■ Input for this task ■
BEGIN
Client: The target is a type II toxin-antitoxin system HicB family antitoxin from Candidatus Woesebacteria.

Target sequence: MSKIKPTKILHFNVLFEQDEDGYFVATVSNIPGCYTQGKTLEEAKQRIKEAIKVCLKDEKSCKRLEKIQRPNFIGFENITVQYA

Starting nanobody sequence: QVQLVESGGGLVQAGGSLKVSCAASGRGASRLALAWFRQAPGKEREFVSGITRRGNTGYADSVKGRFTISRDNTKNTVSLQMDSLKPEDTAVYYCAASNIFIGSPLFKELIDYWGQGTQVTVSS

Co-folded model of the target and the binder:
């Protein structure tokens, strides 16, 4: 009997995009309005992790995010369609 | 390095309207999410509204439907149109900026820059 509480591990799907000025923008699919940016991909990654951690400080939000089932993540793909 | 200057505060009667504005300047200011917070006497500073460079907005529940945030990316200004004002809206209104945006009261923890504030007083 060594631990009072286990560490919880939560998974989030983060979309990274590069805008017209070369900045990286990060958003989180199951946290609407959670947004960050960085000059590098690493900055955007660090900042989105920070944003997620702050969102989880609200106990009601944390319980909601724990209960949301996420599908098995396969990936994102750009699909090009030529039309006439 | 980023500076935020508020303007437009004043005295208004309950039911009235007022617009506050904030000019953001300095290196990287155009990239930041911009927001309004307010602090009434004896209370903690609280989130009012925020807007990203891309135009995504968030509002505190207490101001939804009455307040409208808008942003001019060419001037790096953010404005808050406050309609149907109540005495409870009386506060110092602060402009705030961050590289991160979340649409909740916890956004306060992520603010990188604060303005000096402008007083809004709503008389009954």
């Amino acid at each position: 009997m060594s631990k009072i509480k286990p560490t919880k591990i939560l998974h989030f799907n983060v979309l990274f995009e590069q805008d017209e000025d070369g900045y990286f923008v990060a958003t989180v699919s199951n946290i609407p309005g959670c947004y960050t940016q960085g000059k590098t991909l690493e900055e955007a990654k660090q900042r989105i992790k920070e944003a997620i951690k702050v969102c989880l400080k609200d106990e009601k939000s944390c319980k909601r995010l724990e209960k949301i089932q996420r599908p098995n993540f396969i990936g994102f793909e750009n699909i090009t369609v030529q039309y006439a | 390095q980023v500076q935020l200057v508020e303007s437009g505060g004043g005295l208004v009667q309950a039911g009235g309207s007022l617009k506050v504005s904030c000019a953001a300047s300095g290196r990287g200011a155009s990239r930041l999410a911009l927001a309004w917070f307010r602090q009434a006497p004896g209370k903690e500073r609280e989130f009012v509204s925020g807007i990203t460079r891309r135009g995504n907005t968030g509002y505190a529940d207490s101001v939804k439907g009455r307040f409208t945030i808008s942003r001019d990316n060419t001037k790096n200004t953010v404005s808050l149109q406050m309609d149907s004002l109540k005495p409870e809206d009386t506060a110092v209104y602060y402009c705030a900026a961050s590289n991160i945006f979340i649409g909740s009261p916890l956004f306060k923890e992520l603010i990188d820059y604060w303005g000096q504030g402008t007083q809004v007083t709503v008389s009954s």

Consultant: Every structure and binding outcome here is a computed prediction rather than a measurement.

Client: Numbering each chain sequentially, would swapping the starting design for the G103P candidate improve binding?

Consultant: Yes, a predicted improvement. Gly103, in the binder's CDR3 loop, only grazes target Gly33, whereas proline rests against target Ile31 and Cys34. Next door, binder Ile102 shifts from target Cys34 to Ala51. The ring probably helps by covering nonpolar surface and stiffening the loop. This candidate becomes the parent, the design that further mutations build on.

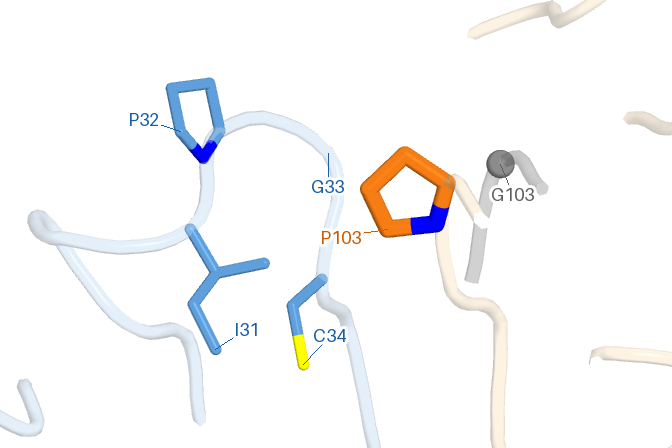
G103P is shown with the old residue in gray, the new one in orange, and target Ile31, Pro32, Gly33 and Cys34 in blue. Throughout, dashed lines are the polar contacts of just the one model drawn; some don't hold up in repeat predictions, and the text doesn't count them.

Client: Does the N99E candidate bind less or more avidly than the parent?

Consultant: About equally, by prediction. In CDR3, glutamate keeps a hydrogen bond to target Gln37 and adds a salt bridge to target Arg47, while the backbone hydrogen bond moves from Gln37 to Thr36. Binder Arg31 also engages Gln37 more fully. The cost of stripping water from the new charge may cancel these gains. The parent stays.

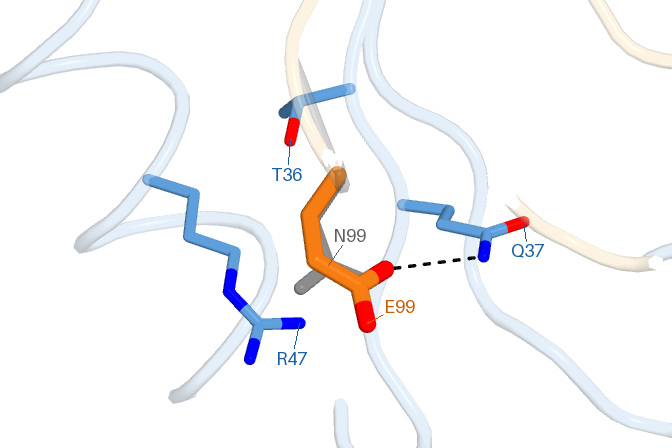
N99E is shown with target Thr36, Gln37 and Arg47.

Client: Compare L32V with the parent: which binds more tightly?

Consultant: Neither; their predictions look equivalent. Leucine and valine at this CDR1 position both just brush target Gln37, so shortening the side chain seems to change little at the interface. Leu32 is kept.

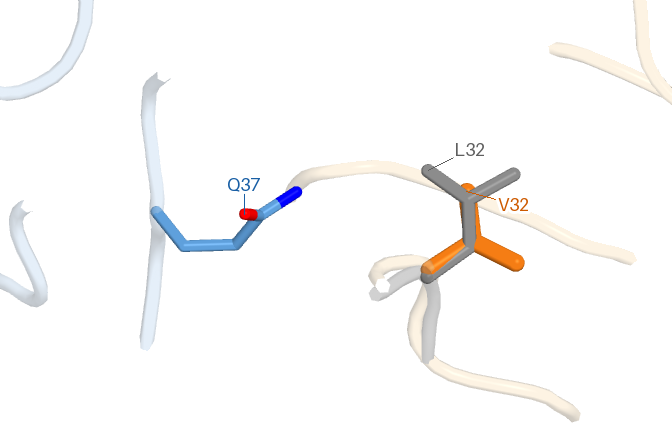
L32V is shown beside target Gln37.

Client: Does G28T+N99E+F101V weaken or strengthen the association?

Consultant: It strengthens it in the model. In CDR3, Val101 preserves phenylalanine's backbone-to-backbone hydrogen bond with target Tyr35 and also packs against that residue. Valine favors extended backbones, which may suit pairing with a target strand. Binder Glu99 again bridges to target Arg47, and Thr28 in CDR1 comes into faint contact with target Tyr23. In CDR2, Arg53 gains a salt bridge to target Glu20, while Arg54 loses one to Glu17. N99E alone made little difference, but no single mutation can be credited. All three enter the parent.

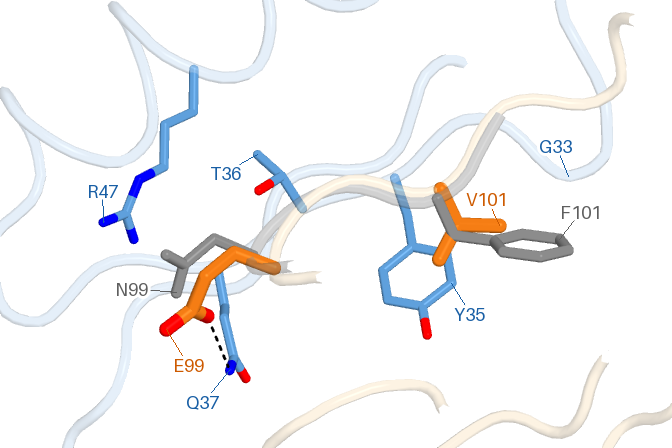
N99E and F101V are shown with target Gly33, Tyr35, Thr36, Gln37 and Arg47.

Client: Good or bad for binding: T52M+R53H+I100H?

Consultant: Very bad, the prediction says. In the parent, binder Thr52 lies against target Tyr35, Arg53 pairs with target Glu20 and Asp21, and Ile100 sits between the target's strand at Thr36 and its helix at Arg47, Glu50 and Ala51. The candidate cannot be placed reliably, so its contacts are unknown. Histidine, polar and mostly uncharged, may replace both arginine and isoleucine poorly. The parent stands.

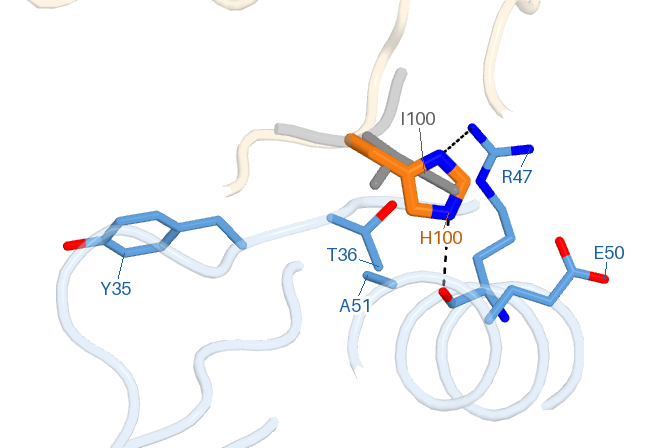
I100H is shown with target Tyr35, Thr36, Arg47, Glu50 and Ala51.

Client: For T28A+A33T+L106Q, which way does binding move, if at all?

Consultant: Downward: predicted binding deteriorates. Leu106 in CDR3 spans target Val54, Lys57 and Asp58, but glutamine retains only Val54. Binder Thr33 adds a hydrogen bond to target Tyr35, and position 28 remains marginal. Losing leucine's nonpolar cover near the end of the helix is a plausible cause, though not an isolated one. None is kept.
END
BEGIN
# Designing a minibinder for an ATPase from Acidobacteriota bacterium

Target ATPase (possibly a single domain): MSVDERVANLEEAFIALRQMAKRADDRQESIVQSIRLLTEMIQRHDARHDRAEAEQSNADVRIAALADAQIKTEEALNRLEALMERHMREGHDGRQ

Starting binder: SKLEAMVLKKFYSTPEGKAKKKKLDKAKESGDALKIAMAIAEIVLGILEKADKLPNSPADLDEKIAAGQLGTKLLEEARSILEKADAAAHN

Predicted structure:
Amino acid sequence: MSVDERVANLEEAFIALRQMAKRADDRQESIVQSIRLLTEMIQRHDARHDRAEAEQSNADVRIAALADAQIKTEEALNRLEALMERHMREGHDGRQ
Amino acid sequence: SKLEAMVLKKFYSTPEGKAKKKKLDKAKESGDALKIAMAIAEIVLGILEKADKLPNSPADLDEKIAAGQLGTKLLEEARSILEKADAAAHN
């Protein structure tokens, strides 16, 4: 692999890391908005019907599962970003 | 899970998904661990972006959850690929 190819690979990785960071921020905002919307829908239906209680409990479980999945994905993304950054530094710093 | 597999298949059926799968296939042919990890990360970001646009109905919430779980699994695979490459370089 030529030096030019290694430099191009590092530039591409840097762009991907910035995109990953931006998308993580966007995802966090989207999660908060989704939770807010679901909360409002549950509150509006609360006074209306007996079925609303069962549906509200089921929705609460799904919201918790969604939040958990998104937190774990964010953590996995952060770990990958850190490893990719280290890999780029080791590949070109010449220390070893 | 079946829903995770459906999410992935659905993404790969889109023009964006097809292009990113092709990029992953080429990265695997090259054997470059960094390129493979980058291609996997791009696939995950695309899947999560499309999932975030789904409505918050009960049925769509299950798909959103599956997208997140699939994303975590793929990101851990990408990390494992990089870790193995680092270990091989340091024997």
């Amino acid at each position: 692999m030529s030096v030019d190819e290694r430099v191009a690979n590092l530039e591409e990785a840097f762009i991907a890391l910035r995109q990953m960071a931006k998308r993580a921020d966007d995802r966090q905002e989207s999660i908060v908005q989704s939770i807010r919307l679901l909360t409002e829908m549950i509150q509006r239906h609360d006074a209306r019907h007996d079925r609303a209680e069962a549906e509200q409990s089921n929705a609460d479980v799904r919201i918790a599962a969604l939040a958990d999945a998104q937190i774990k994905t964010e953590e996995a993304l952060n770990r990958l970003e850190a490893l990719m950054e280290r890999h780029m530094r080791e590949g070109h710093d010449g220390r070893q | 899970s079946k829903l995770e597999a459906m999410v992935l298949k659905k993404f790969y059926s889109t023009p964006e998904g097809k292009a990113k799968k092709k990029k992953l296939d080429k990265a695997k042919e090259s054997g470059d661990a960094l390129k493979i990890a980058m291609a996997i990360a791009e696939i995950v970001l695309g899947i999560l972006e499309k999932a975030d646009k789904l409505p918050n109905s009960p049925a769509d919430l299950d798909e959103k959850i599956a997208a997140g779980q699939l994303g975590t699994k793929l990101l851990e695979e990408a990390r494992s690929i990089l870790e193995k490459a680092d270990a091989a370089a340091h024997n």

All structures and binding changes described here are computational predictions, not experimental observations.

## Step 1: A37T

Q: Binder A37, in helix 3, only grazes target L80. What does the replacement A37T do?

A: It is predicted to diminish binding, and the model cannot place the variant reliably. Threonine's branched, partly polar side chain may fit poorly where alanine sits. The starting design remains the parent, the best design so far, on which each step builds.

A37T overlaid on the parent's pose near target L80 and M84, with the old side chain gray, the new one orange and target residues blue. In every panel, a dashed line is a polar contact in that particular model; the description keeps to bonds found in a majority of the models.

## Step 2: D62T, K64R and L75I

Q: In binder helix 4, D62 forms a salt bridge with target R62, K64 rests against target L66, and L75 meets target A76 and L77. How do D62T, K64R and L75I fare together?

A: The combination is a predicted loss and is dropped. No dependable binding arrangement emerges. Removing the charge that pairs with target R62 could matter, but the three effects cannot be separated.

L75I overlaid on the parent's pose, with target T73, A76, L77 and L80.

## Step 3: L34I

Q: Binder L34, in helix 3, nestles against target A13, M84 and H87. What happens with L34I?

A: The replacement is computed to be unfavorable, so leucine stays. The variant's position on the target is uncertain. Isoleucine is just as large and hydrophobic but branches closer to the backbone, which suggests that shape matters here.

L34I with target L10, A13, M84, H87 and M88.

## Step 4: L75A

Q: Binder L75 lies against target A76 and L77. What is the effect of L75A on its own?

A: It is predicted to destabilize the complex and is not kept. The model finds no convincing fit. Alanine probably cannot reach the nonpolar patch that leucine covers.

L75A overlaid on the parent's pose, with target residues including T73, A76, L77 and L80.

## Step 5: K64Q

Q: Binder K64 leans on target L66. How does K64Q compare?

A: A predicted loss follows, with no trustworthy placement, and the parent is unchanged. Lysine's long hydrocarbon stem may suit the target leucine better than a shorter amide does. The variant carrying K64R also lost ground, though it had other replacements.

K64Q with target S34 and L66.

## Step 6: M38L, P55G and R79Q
END
BEGIN
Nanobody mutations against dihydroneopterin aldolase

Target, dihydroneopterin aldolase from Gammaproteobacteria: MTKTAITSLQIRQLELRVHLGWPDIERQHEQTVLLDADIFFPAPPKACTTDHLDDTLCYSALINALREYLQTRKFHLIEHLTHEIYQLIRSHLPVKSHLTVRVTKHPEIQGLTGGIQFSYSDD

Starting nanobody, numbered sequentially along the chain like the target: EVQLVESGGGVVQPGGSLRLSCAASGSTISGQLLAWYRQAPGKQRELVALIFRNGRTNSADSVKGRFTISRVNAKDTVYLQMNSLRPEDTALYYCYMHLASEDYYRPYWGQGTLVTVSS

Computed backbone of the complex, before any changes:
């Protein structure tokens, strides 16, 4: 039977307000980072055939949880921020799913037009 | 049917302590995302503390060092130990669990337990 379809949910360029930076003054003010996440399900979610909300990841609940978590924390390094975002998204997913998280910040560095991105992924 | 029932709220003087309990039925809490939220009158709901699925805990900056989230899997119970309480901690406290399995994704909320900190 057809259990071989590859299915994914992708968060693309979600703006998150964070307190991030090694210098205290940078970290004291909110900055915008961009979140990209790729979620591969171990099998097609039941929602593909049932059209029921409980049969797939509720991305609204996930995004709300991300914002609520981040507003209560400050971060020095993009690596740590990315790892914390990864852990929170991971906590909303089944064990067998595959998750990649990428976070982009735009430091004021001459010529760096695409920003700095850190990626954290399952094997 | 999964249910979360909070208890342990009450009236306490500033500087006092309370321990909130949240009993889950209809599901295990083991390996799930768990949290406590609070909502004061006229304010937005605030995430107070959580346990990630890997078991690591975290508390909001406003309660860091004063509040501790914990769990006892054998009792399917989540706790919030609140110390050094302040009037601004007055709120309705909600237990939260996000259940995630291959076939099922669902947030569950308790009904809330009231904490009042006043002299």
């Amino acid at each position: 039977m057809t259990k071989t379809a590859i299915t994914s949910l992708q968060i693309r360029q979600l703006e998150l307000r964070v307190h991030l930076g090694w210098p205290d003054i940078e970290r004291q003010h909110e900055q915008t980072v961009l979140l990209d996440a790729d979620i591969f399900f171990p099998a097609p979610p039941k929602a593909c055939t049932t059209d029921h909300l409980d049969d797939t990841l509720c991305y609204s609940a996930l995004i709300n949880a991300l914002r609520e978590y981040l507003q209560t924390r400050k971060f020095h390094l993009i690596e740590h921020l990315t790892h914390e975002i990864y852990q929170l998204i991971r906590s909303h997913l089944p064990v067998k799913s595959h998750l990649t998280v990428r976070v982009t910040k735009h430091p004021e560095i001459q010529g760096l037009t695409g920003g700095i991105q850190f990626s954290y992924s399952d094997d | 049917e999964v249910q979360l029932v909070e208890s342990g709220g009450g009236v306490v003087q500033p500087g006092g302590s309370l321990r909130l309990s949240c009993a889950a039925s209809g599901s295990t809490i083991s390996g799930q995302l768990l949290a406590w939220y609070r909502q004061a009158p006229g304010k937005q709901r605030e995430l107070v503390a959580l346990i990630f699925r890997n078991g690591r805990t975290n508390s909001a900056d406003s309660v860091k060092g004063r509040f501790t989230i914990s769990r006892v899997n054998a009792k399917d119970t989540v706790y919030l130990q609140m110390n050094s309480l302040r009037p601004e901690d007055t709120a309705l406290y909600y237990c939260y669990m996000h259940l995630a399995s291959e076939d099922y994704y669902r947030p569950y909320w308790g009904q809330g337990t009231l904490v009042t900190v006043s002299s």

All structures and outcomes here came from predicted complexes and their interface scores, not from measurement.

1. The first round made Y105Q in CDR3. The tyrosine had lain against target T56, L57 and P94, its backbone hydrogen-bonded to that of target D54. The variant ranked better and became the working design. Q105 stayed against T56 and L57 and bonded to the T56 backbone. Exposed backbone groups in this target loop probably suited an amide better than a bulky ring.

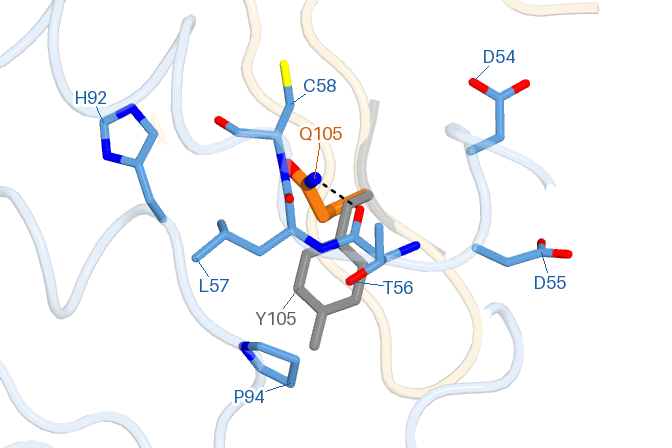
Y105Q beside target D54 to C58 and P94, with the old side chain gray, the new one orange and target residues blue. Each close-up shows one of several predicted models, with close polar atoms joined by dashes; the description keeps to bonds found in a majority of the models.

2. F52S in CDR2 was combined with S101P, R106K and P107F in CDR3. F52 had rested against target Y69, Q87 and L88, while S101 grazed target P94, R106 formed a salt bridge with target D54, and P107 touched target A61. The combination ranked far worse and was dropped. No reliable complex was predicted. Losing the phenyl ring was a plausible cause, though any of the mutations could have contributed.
END
■ Exercise ■
The required answer is the exact run of lines above starting at the line with "A: A predicted" and ending at the line with "## Step 6: M38L, P55G and R79Q", with both ends present.

■ Answer box ■
A: A predicted loss follows, with no trustworthy placement, and the parent is unchanged. Lysine's long hydrocarbon stem may suit the target leucine better than a shorter amide does. The variant carrying K64R also lost ground, though it had other replacements.

K64Q with target S34 and L66.

## Step 6: M38L, P55G and R79Q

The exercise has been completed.